─── DATA SUPPLIED ───

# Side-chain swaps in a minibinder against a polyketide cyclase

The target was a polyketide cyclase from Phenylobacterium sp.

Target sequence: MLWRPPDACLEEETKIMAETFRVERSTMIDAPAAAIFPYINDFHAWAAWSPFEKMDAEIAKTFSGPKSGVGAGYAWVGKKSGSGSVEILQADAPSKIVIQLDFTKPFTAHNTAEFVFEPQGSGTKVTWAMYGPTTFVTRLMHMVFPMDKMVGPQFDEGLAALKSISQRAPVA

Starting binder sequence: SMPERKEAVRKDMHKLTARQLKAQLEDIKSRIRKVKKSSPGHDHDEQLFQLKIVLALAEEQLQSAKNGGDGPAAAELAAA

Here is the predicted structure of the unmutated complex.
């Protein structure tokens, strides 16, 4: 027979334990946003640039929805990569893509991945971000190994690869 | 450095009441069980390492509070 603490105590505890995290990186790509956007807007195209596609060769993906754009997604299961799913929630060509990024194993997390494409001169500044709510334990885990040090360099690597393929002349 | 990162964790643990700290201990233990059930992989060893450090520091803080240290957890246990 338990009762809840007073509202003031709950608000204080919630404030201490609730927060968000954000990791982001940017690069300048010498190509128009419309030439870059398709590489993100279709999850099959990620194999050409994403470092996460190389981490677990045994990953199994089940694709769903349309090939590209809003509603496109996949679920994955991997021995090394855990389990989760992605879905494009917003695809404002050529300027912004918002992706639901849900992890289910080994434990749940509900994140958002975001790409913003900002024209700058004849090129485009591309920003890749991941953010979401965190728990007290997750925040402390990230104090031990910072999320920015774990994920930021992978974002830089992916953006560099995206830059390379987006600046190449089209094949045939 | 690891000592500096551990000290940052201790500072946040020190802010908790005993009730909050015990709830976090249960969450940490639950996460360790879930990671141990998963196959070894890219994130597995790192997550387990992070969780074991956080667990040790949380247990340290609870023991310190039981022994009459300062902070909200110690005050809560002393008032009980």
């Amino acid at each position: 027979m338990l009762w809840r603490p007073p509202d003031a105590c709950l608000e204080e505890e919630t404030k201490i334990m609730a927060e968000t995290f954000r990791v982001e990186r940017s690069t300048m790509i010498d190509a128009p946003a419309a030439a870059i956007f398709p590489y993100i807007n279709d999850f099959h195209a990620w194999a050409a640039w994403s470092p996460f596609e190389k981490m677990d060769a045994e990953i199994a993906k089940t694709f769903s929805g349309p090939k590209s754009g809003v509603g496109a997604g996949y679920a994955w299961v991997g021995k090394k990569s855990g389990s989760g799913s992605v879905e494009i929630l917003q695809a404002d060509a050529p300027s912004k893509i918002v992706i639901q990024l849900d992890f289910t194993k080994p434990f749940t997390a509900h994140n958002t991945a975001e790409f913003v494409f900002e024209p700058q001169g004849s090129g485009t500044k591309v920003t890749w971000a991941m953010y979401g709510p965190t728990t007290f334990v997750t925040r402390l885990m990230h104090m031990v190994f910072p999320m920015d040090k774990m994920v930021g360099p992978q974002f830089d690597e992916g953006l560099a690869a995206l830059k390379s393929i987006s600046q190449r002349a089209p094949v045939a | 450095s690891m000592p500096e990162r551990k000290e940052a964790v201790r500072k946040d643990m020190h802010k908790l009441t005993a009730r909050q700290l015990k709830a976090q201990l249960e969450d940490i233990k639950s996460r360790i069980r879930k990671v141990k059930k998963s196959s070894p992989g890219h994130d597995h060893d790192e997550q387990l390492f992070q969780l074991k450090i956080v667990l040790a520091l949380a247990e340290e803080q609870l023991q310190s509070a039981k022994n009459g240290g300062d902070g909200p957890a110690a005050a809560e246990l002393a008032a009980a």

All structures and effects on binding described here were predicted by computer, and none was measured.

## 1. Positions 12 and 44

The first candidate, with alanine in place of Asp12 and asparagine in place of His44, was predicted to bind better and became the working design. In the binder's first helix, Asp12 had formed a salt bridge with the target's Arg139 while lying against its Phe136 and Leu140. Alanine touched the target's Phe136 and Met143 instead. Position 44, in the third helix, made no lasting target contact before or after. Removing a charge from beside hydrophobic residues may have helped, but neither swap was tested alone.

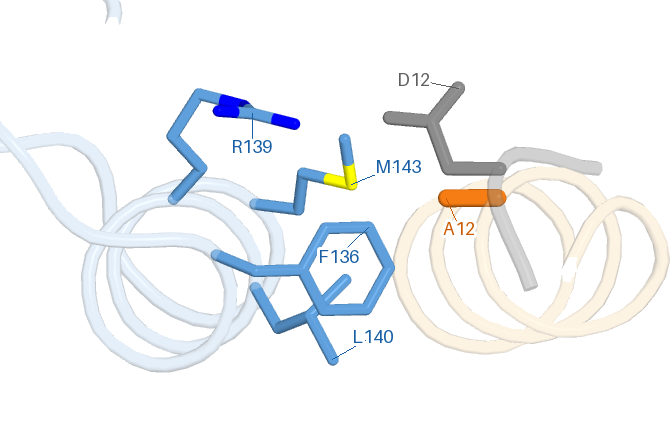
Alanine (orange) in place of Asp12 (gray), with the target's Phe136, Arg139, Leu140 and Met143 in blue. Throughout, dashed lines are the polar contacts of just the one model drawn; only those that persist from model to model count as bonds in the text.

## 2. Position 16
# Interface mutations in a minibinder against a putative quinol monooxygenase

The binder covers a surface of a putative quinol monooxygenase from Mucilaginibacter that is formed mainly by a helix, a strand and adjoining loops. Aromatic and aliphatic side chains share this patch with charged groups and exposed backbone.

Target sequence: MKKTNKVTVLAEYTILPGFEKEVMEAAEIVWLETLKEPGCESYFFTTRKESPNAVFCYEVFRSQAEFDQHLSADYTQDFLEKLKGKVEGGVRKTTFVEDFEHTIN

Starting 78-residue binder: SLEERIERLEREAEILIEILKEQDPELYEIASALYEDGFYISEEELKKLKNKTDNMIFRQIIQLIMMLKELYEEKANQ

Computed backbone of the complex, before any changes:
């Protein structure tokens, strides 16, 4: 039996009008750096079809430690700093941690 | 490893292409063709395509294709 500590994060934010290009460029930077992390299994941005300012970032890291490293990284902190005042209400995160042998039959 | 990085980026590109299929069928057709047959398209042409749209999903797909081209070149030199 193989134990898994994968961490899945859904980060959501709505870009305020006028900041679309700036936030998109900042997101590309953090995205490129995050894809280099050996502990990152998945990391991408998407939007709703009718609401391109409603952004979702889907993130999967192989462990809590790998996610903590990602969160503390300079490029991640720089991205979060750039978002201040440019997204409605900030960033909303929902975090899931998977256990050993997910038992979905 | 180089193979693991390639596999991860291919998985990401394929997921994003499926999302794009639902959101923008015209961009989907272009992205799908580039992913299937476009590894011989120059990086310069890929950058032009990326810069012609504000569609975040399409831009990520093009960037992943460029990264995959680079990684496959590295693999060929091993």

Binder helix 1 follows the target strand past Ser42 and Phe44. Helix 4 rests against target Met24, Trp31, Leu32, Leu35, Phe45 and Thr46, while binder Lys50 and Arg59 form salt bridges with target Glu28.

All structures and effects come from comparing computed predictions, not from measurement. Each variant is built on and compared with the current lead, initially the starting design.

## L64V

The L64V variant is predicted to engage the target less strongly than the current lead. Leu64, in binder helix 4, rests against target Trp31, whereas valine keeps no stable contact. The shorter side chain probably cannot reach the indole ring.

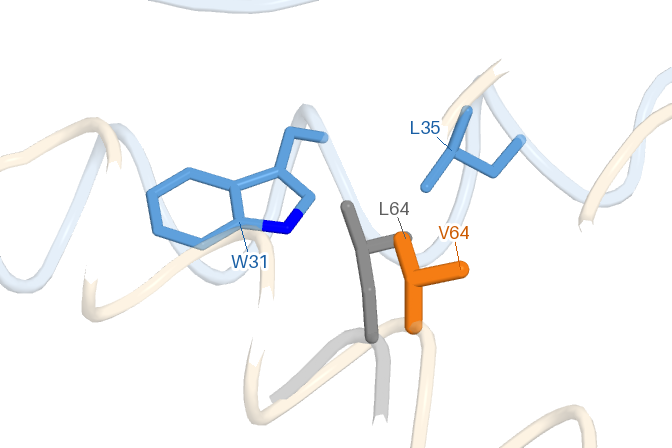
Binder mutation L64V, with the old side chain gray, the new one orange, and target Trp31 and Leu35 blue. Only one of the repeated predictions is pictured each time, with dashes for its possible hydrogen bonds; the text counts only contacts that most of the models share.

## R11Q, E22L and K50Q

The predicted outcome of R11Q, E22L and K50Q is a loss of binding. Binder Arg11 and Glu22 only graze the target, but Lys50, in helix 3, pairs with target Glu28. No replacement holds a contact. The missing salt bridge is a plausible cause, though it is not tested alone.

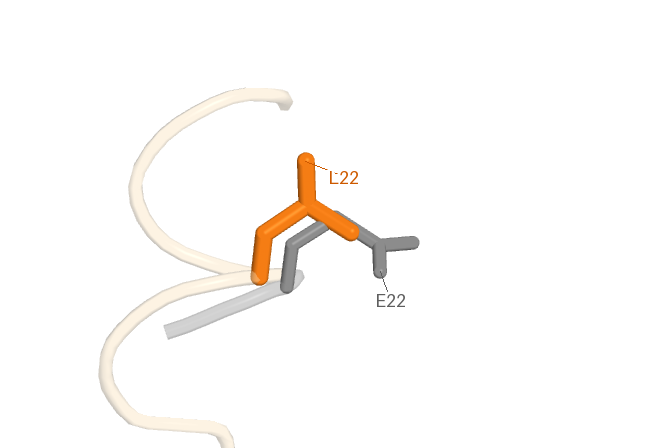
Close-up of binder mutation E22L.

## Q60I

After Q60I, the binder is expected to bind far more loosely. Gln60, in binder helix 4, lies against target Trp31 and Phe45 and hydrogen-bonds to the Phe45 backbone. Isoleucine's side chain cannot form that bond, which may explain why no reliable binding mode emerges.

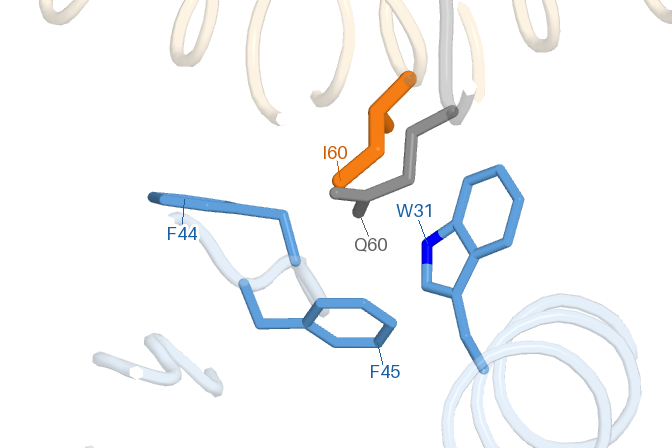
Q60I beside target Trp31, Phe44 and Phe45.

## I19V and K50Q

───

Copy nothing beyond the line containing "Here is the". Transcribe exactly from the first line of the entries down to that line, inclusive.

EXERCISE SOLUTION:
# Side-chain swaps in a minibinder against a polyketide cyclase

The target was a polyketide cyclase from Phenylobacterium sp.

Target sequence: MLWRPPDACLEEETKIMAETFRVERSTMIDAPAAAIFPYINDFHAWAAWSPFEKMDAEIAKTFSGPKSGVGAGYAWVGKKSGSGSVEILQADAPSKIVIQLDFTKPFTAHNTAEFVFEPQGSGTKVTWAMYGPTTFVTRLMHMVFPMDKMVGPQFDEGLAALKSISQRAPVA

Starting binder sequence: SMPERKEAVRKDMHKLTARQLKAQLEDIKSRIRKVKKSSPGHDHDEQLFQLKIVLALAEEQLQSAKNGGDGPAAAELAAA

Here is the predicted structure of the unmutated complex.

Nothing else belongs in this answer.